(Items from a data source)
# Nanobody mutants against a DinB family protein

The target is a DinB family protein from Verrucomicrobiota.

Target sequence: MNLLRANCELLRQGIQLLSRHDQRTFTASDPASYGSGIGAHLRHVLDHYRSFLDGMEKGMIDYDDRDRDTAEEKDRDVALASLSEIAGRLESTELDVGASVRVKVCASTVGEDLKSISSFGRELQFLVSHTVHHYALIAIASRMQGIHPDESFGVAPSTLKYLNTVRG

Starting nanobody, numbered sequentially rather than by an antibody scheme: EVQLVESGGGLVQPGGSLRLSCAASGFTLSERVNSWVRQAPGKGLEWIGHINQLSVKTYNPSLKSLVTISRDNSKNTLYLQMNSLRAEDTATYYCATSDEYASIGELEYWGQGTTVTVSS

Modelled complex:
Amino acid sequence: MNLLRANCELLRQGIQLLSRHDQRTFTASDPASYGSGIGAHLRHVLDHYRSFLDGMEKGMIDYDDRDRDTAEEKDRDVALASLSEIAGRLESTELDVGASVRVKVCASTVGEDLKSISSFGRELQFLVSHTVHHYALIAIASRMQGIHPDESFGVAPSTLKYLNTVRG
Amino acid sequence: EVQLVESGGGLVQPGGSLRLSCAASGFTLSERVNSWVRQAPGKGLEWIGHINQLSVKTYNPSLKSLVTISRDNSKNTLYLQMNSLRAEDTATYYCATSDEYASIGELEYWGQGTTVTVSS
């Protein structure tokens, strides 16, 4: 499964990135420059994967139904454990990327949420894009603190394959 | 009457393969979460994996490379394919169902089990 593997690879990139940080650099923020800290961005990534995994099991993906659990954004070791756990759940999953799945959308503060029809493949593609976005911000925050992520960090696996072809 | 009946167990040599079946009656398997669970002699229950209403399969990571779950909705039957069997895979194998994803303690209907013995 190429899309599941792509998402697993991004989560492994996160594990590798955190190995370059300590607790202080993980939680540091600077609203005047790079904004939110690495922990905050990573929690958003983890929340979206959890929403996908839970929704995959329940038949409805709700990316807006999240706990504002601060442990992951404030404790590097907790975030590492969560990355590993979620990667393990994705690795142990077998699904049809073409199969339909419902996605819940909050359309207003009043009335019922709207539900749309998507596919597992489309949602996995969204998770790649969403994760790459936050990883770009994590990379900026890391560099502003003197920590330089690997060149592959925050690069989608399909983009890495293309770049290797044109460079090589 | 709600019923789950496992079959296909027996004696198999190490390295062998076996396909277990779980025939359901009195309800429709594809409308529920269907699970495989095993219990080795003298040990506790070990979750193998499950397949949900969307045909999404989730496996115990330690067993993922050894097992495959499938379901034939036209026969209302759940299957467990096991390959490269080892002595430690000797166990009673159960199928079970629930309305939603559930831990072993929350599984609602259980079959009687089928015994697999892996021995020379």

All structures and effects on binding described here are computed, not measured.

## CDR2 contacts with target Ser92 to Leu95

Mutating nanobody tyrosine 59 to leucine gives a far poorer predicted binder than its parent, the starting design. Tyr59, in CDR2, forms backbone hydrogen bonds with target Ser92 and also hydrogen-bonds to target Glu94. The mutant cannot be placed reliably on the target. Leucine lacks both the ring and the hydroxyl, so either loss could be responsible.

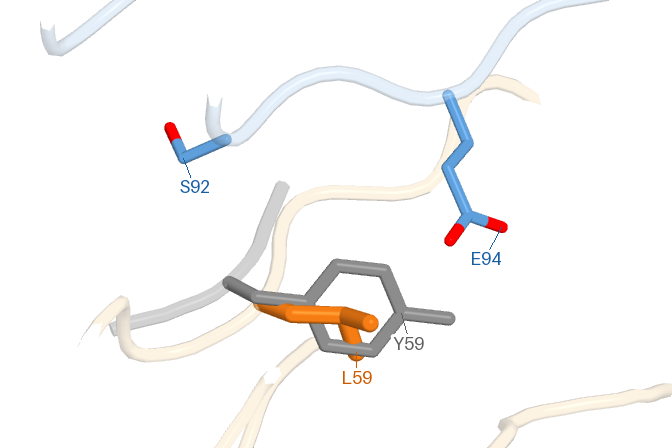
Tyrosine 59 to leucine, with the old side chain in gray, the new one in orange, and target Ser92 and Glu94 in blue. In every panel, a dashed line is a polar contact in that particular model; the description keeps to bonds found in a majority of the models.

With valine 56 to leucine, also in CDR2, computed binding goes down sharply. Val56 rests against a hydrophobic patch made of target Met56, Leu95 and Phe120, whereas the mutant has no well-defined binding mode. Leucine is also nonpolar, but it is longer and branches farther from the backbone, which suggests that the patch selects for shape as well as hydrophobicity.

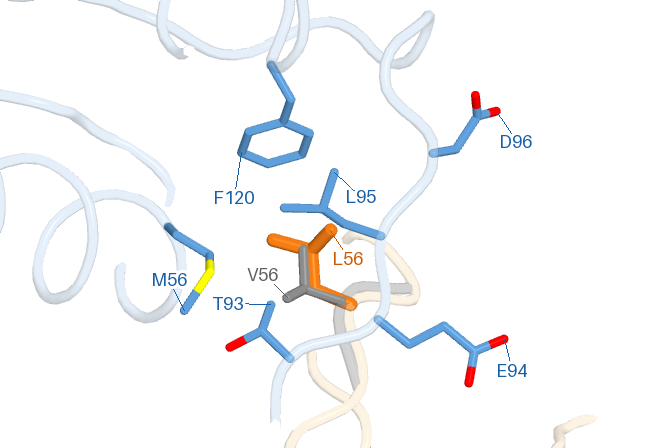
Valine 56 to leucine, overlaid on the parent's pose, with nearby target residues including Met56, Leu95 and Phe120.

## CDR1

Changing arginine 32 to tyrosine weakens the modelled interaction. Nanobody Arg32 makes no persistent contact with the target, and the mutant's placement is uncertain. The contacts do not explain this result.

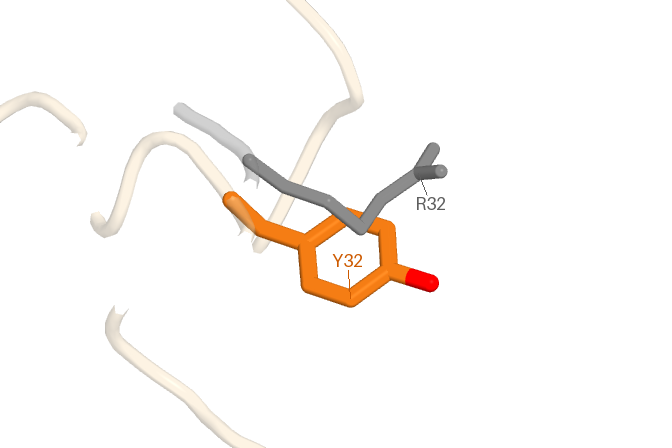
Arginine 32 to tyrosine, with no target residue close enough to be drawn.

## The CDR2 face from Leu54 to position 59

* * *

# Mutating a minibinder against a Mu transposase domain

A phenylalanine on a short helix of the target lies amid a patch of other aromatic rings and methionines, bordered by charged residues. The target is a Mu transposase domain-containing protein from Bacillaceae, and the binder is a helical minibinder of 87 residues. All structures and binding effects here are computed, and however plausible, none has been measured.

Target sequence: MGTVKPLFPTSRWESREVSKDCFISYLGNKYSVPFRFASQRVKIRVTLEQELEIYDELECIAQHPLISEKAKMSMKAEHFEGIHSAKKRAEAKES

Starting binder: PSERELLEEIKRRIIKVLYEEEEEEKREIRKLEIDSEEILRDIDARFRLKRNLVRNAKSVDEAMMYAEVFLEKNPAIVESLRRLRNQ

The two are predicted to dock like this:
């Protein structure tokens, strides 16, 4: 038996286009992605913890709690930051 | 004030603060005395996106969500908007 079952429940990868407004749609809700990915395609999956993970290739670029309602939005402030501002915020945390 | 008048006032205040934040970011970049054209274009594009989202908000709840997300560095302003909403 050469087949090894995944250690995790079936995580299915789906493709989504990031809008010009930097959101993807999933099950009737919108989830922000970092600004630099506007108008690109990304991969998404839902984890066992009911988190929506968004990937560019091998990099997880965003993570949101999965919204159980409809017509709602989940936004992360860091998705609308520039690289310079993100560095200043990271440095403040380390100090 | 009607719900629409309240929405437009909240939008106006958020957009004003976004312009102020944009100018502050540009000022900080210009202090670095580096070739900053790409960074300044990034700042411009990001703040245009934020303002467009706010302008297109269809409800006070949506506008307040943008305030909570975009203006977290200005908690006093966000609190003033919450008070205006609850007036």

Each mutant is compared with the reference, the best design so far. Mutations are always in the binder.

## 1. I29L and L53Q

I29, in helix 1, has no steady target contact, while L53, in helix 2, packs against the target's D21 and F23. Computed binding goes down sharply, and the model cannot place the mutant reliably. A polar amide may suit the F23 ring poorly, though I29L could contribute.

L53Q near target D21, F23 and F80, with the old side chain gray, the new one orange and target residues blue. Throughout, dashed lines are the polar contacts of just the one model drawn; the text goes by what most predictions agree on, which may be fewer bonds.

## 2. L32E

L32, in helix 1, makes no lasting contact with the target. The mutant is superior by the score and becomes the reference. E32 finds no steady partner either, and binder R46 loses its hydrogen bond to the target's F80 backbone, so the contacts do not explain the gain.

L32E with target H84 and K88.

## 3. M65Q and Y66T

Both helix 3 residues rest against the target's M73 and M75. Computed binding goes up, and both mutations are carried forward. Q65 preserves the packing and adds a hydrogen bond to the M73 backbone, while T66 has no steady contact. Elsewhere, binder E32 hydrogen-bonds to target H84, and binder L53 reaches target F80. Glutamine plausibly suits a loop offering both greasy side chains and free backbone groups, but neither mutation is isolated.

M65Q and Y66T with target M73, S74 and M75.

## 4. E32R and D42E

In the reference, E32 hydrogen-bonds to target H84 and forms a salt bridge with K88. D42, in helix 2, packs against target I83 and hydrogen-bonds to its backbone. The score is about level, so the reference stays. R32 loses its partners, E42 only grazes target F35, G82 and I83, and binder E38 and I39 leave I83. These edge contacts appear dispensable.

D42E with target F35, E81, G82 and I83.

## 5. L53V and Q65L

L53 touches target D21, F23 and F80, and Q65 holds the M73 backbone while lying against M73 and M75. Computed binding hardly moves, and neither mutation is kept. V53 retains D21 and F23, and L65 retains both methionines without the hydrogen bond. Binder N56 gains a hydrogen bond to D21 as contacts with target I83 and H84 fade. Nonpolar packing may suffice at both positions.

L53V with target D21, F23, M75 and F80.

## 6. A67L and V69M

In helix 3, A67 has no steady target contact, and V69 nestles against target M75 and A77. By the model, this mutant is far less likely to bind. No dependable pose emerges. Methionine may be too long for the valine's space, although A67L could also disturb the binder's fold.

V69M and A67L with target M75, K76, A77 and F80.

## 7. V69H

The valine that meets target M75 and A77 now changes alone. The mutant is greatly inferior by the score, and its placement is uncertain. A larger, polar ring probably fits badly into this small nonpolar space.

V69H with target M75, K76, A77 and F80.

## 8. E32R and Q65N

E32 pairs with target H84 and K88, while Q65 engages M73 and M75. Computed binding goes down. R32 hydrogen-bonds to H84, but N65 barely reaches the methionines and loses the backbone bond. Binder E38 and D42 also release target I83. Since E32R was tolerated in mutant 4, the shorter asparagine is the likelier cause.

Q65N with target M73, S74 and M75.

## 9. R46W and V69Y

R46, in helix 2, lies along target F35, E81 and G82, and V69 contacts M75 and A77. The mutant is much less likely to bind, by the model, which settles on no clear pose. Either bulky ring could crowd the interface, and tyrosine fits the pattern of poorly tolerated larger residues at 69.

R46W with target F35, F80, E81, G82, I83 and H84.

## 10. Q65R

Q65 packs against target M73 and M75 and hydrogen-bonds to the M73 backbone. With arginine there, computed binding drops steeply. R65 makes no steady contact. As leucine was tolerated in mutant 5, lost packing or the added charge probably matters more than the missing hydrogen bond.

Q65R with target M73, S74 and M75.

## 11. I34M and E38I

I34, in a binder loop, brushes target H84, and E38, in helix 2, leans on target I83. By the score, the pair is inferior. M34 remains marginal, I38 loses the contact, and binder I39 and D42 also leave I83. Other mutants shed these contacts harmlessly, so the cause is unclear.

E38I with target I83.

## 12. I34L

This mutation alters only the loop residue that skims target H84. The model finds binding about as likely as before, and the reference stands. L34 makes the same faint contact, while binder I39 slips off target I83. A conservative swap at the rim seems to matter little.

...

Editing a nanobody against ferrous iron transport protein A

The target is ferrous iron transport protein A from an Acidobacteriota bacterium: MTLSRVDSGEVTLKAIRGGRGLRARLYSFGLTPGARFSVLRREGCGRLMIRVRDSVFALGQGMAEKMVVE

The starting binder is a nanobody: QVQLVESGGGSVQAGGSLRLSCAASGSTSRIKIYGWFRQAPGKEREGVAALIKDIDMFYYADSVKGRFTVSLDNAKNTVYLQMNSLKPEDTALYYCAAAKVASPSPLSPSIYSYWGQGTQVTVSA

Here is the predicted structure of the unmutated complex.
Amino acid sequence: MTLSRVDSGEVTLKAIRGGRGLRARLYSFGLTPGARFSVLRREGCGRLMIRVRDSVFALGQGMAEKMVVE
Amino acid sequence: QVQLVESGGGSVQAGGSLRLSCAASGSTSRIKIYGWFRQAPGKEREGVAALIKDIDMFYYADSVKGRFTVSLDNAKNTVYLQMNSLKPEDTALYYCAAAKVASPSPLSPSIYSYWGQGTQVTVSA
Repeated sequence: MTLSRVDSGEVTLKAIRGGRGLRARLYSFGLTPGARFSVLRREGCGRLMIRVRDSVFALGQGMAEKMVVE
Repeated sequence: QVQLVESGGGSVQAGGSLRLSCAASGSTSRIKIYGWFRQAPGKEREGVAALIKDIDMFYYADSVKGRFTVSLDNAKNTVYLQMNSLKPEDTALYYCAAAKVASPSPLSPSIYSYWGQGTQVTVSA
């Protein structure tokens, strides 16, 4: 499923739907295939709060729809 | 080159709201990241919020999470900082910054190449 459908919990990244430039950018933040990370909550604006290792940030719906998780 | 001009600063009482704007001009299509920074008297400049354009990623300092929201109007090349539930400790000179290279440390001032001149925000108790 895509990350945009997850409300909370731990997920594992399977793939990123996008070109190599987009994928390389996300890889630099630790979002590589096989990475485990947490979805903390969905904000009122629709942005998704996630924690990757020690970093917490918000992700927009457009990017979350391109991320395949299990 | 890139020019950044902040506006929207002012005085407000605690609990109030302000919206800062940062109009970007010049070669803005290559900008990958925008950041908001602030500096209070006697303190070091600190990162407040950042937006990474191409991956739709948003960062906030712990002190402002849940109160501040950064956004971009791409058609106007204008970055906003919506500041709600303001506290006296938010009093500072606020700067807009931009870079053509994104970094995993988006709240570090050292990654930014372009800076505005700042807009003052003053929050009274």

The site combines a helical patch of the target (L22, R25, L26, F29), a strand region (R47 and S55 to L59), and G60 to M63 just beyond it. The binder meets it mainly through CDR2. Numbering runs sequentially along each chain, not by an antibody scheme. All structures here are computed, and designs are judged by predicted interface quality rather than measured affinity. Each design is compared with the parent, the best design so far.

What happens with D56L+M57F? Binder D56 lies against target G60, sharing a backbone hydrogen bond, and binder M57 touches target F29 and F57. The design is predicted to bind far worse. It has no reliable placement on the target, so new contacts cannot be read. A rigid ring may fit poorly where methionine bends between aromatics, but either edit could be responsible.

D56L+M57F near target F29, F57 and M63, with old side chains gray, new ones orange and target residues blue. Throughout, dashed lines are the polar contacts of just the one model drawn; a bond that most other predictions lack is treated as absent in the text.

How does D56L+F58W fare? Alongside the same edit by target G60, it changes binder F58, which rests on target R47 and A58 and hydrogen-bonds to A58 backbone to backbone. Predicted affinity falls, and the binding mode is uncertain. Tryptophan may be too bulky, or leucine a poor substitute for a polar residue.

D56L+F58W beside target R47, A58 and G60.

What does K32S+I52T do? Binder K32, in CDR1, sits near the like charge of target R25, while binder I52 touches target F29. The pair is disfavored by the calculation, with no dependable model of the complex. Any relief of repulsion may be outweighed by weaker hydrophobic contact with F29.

> _Task description_
Look above for every line with the word "packs" and copy it.

> _Task solution_
I29, in helix 1, has no steady target contact, while L53, in helix 2, packs against the target's D21 and F23. Computed binding goes down sharply, and the model cannot place the mutant reliably. A polar amide may suit the F23 ring poorly, though I29L could contribute.
In the reference, E32 hydrogen-bonds to target H84 and forms a salt bridge with K88. D42, in helix 2, packs against target I83 and hydrogen-bonds to its backbone. The score is about level, so the reference stays. R32 loses its partners, E42 only grazes target F35, G82 and I83, and binder E38 and I39 leave I83. These edge contacts appear dispensable.
Q65 packs against target M73 and M75 and hydrogen-bonds to the M73 backbone. With arginine there, computed binding drops steeply. R65 makes no steady contact. As leucine was tolerated in mutant 5, lost packing or the added charge probably matters more than the missing hydrogen bond.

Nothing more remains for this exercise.